Он миновал бугор, насыпанный над могилой самоубийцы, и направлялся к беседке, глядя, слушая по сторонам, не увидит ли ее, не услышит ли голоса.
Между тем в доме у Татьяны Марковны все шло своим порядком. Отужинали и сидели в зале, позевывая. Ватутин рассыпался в вежливостях со всеми, даже с Полиной Карповной, и с матерью Викентьева, шаркая ножкой, любезничая и глядя так на каждую женщину, как будто готов был всем ей пожертвовать. Он говорил, что дамам надо стараться делать «приятности».

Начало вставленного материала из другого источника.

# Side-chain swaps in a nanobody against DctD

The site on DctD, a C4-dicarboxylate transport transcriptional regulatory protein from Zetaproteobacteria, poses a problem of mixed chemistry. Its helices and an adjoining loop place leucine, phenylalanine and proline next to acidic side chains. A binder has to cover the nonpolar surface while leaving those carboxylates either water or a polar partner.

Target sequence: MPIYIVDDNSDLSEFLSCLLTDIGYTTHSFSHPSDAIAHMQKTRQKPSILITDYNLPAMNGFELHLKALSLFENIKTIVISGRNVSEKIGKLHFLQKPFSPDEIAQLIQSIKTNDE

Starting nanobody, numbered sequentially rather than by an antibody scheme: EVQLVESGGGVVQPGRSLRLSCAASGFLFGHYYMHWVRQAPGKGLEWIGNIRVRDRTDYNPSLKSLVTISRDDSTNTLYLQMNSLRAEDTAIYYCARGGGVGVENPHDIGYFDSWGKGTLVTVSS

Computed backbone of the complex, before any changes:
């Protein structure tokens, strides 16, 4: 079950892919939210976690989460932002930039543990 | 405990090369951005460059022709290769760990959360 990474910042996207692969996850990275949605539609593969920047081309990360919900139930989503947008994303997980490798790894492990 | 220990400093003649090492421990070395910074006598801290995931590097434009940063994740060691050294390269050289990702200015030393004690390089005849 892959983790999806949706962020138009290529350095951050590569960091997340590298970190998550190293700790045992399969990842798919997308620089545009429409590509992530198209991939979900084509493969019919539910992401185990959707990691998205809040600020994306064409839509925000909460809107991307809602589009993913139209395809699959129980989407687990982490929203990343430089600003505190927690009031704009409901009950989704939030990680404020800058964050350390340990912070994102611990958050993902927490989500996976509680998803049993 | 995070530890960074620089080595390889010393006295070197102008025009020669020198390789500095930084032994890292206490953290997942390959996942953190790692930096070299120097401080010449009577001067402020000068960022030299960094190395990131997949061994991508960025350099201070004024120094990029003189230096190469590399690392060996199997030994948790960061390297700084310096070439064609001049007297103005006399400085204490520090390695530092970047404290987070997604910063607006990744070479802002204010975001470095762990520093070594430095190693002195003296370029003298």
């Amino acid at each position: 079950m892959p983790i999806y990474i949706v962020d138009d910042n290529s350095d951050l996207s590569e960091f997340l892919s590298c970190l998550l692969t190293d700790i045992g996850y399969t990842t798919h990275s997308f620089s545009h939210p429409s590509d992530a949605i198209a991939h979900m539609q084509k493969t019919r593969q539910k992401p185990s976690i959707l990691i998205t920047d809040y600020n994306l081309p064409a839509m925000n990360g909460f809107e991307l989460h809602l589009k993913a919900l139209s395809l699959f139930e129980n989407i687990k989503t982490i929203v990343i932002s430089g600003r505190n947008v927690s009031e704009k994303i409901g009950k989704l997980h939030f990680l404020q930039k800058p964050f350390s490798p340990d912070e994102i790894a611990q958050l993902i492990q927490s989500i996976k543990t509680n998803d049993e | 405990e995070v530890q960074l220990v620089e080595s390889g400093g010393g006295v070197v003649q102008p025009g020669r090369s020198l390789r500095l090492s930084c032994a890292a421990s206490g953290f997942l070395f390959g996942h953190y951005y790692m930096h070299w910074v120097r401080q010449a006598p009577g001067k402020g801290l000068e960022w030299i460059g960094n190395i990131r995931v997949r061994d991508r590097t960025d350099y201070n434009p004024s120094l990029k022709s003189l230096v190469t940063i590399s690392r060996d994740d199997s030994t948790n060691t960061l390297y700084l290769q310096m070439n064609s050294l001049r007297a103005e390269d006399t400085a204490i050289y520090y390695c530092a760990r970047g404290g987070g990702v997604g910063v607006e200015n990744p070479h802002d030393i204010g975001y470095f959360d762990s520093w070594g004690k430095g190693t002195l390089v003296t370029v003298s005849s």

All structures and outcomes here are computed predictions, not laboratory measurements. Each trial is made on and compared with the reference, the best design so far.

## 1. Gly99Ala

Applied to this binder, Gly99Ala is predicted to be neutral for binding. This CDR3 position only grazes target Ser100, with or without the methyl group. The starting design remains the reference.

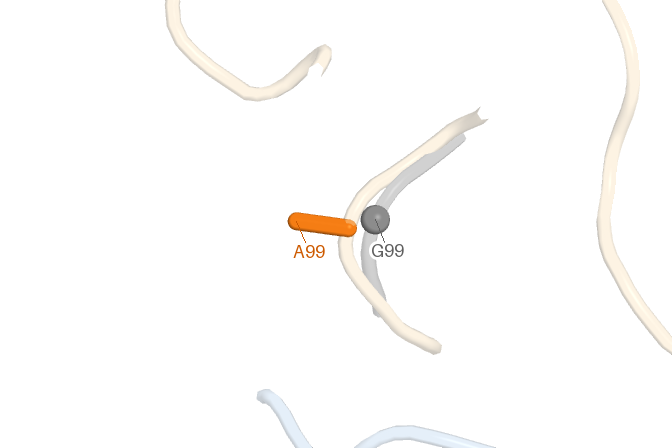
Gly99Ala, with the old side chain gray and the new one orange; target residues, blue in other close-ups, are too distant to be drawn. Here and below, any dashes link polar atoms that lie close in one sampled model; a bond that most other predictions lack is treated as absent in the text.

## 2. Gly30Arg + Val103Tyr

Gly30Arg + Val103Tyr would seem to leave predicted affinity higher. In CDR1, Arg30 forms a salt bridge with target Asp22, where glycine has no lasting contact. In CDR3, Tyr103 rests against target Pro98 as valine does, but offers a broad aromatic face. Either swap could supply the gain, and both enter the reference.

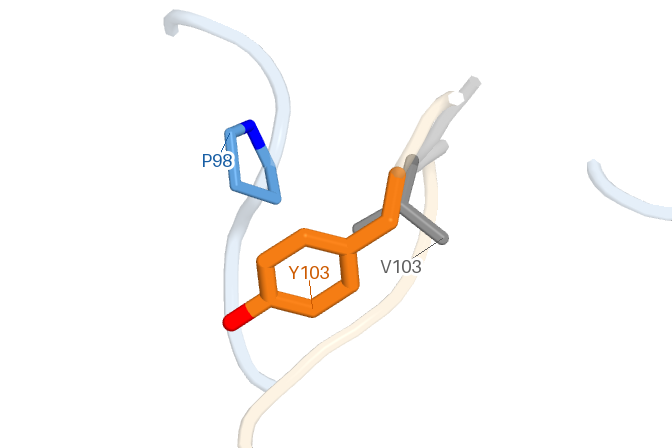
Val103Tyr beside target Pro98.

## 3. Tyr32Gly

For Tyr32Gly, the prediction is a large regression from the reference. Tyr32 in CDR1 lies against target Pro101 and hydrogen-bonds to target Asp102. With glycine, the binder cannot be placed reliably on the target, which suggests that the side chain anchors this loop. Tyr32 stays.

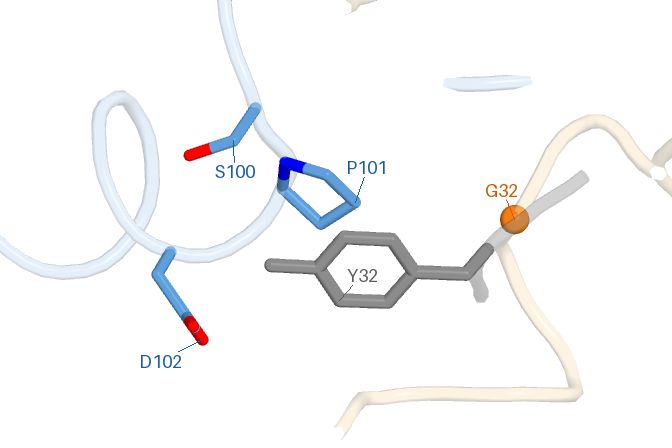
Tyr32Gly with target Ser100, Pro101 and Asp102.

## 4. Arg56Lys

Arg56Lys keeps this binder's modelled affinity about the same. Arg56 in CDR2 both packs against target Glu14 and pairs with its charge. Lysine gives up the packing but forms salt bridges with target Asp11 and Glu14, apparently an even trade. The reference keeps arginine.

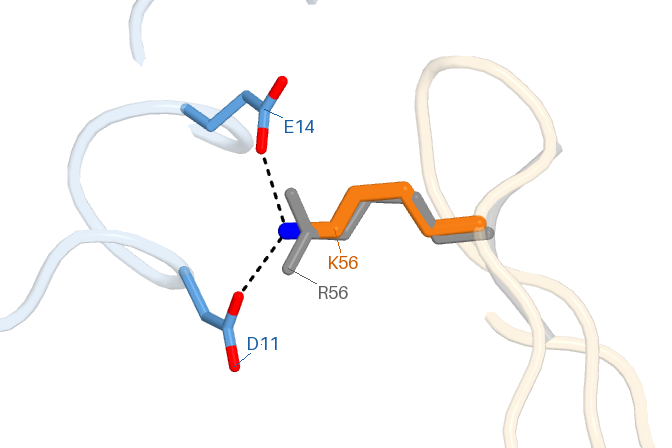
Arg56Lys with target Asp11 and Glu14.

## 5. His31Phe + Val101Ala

— Где m-r Борис? — спрашивала уж в пятый раз Полина Карповна, и до ужина, и после ужина, у всех. Наконец обратилась с этим вопросом и к бабушке.
— Бог его знает — бродит где-нибудь; в гости, в город ушел, должно быть; и никогда не скажет куда — такая вольница! Не знаешь, куда лошадь послать за ним!
Яков сказал, что Борис Павлович «гуляли» в саду до позднего вечера.
Про Веру сказали тоже, когда послали ее звать к чаю, что она не придет. А ужинать просила оставить ей, говоря, что пришлет, если захочет есть. Никто не видал, как она вышла, кроме Райского.
— Cкажи Марине, Яков, чтобы барышне, как спросит, не забыли разогреть жаркое, а пирожное отнести на ледник, а то распустится! — приказывала бабушка. — А ты, Егорка, как Борис Павлович вернется, не забудь доложить, что ужин готов, чтоб он не подумал, что ему не оставили, да не лег спать голодный!